### [AIM OF THE EXERCISE]
Return each record verbatim, images excluded.

*** EXTRACTED ENTRIES ***

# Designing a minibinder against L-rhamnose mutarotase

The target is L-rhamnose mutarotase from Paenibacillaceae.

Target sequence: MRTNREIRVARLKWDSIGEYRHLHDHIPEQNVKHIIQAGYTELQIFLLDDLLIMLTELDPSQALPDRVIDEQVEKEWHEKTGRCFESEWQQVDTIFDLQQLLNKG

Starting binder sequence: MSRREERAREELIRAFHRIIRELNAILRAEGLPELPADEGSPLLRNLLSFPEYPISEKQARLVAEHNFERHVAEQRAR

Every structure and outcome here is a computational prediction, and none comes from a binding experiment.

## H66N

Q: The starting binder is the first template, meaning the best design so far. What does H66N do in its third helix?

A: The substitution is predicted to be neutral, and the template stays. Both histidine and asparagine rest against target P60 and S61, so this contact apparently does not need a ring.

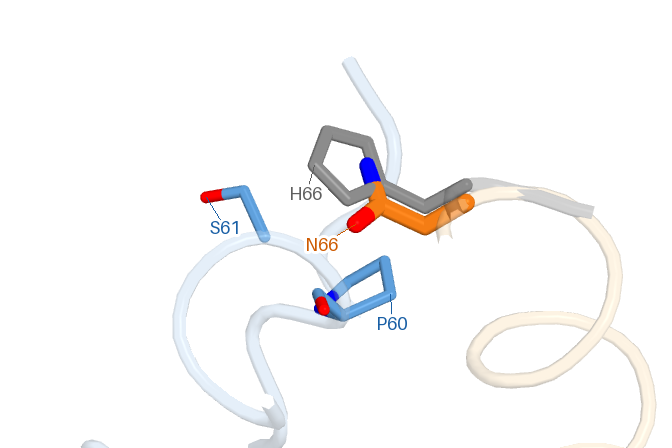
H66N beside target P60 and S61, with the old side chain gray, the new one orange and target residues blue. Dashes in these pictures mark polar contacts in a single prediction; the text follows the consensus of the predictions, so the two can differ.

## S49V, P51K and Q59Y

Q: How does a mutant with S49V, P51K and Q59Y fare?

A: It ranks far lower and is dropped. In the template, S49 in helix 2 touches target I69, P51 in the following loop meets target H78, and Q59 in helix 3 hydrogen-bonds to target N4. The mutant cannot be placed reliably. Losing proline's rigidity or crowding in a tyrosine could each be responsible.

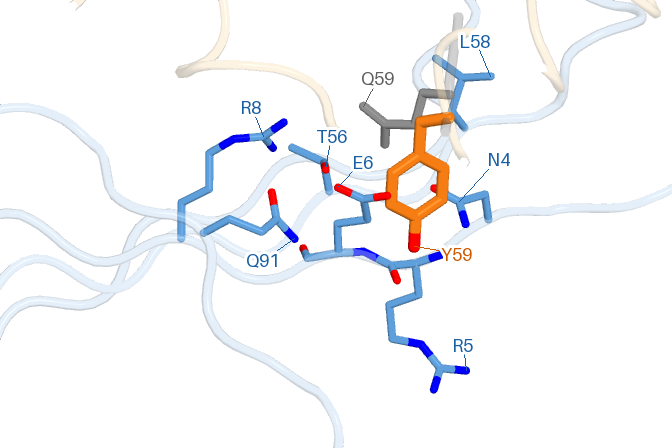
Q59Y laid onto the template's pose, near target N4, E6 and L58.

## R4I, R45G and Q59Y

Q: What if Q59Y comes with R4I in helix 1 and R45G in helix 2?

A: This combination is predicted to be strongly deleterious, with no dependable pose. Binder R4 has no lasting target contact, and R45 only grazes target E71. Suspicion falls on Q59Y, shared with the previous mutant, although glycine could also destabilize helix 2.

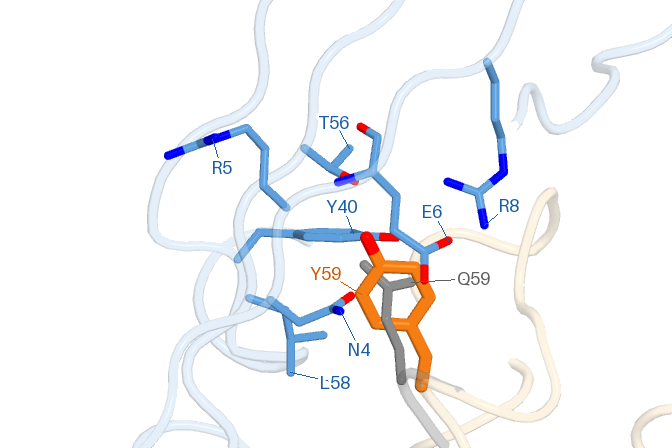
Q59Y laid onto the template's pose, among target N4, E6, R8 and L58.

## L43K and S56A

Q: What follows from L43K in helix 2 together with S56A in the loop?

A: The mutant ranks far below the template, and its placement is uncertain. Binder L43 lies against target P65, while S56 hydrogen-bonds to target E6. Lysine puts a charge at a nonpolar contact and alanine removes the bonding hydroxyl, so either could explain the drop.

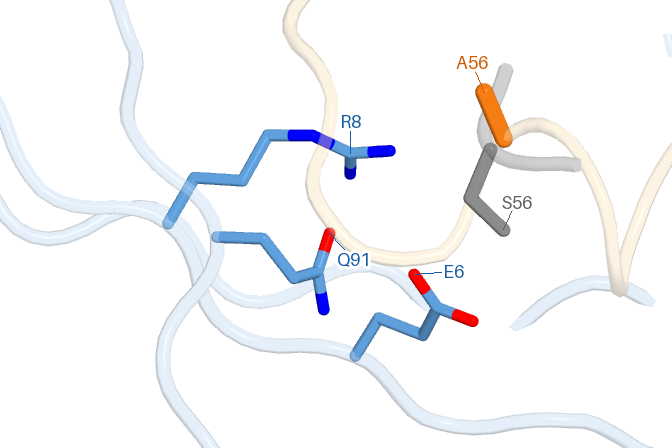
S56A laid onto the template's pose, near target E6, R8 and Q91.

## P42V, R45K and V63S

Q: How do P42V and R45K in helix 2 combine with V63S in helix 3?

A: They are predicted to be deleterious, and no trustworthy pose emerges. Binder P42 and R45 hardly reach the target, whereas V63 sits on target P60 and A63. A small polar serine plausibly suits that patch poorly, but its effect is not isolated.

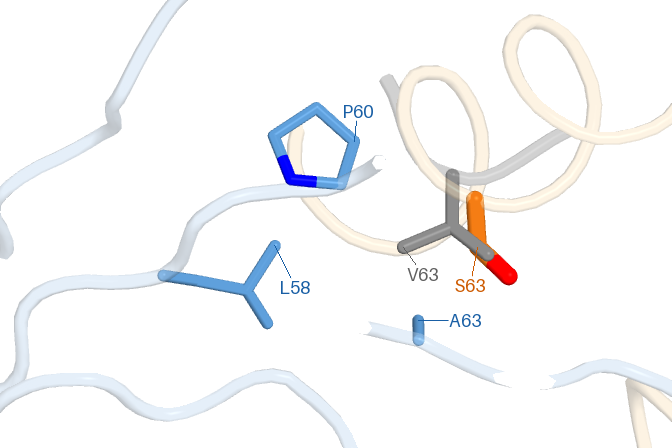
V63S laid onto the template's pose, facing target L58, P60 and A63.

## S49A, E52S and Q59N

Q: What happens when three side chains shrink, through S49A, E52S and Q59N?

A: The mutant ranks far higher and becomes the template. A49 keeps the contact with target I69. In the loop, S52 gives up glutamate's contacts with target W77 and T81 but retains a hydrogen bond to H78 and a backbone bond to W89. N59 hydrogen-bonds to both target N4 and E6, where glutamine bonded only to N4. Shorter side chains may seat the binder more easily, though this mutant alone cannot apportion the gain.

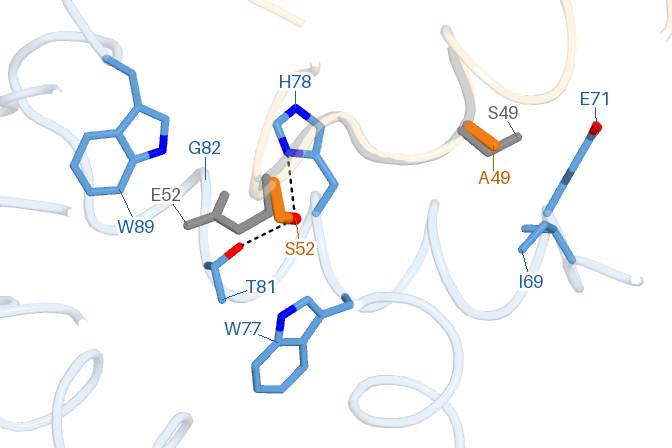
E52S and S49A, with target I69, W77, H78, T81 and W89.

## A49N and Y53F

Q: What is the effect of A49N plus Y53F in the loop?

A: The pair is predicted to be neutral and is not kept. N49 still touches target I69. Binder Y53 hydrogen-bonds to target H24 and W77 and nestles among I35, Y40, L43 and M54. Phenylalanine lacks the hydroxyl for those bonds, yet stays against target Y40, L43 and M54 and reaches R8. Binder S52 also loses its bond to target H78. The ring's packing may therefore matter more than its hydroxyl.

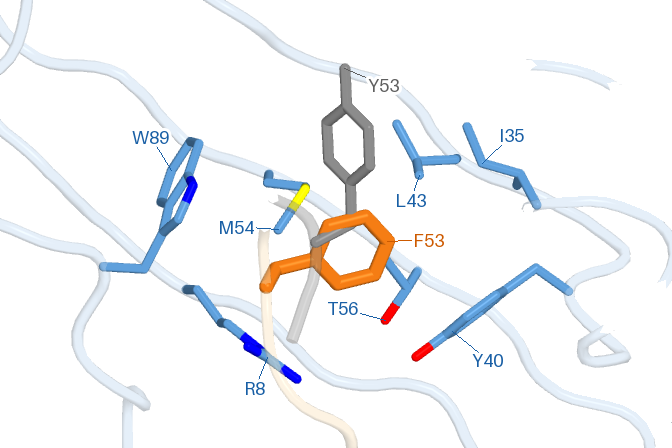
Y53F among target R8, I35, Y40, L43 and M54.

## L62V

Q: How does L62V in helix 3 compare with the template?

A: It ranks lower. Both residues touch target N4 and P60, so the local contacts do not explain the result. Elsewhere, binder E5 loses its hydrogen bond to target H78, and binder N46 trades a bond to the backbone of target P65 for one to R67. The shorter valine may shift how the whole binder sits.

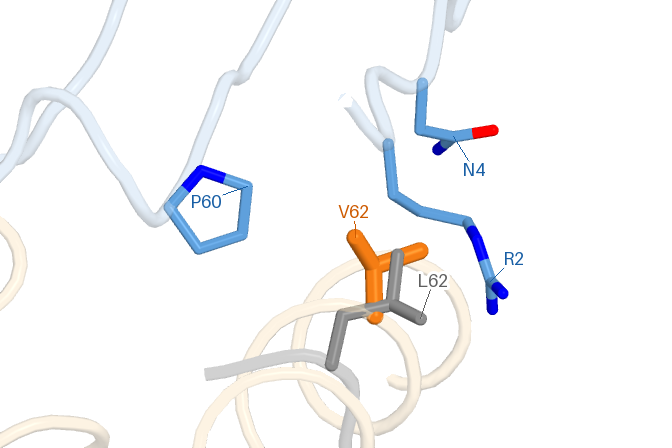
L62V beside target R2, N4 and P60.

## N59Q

*** End of EXTRACTED ENTRIES ***

### [ANSWER TO THE PROBLEM]
# Designing a minibinder against L-rhamnose mutarotase

The target is L-rhamnose mutarotase from Paenibacillaceae.

Target sequence: MRTNREIRVARLKWDSIGEYRHLHDHIPEQNVKHIIQAGYTELQIFLLDDLLIMLTELDPSQALPDRVIDEQVEKEWHEKTGRCFESEWQQVDTIFDLQQLLNKG

Starting binder sequence: MSRREERAREELIRAFHRIIRELNAILRAEGLPELPADEGSPLLRNLLSFPEYPISEKQARLVAEHNFERHVAEQRAR

Every structure and outcome here is a computational prediction, and none comes from a binding experiment.

## H66N

Q: The starting binder is the first template, meaning the best design so far. What does H66N do in its third helix?

A: The substitution is predicted to be neutral, and the template stays. Both histidine and asparagine rest against target P60 and S61, so this contact apparently does not need a ring.

H66N beside target P60 and S61, with the old side chain gray, the new one orange and target residues blue. Dashes in these pictures mark polar contacts in a single prediction; the text follows the consensus of the predictions, so the two can differ.

## S49V, P51K and Q59Y

Q: How does a mutant with S49V, P51K and Q59Y fare?

A: It ranks far lower and is dropped. In the template, S49 in helix 2 touches target I69, P51 in the following loop meets target H78, and Q59 in helix 3 hydrogen-bonds to target N4. The mutant cannot be placed reliably. Losing proline's rigidity or crowding in a tyrosine could each be responsible.

Q59Y laid onto the template's pose, near target N4, E6 and L58.

## R4I, R45G and Q59Y

Q: What if Q59Y comes with R4I in helix 1 and R45G in helix 2?

A: This combination is predicted to be strongly deleterious, with no dependable pose. Binder R4 has no lasting target contact, and R45 only grazes target E71. Suspicion falls on Q59Y, shared with the previous mutant, although glycine could also destabilize helix 2.

Q59Y laid onto the template's pose, among target N4, E6, R8 and L58.

## L43K and S56A

Q: What follows from L43K in helix 2 together with S56A in the loop?

A: The mutant ranks far below the template, and its placement is uncertain. Binder L43 lies against target P65, while S56 hydrogen-bonds to target E6. Lysine puts a charge at a nonpolar contact and alanine removes the bonding hydroxyl, so either could explain the drop.

S56A laid onto the template's pose, near target E6, R8 and Q91.

## P42V, R45K and V63S

Q: How do P42V and R45K in helix 2 combine with V63S in helix 3?

A: They are predicted to be deleterious, and no trustworthy pose emerges. Binder P42 and R45 hardly reach the target, whereas V63 sits on target P60 and A63. A small polar serine plausibly suits that patch poorly, but its effect is not isolated.

V63S laid onto the template's pose, facing target L58, P60 and A63.

## S49A, E52S and Q59N

Q: What happens when three side chains shrink, through S49A, E52S and Q59N?

A: The mutant ranks far higher and becomes the template. A49 keeps the contact with target I69. In the loop, S52 gives up glutamate's contacts with target W77 and T81 but retains a hydrogen bond to H78 and a backbone bond to W89. N59 hydrogen-bonds to both target N4 and E6, where glutamine bonded only to N4. Shorter side chains may seat the binder more easily, though this mutant alone cannot apportion the gain.

E52S and S49A, with target I69, W77, H78, T81 and W89.

## A49N and Y53F

Q: What is the effect of A49N plus Y53F in the loop?

A: The pair is predicted to be neutral and is not kept. N49 still touches target I69. Binder Y53 hydrogen-bonds to target H24 and W77 and nestles among I35, Y40, L43 and M54. Phenylalanine lacks the hydroxyl for those bonds, yet stays against target Y40, L43 and M54 and reaches R8. Binder S52 also loses its bond to target H78. The ring's packing may therefore matter more than its hydroxyl.

Y53F among target R8, I35, Y40, L43 and M54.

## L62V

Q: How does L62V in helix 3 compare with the template?

A: It ranks lower. Both residues touch target N4 and P60, so the local contacts do not explain the result. Elsewhere, binder E5 loses its hydrogen bond to target H78, and binder N46 trades a bond to the backbone of target P65 for one to R67. The shorter valine may shift how the whole binder sits.

L62V beside target R2, N4 and P60.

## N59Q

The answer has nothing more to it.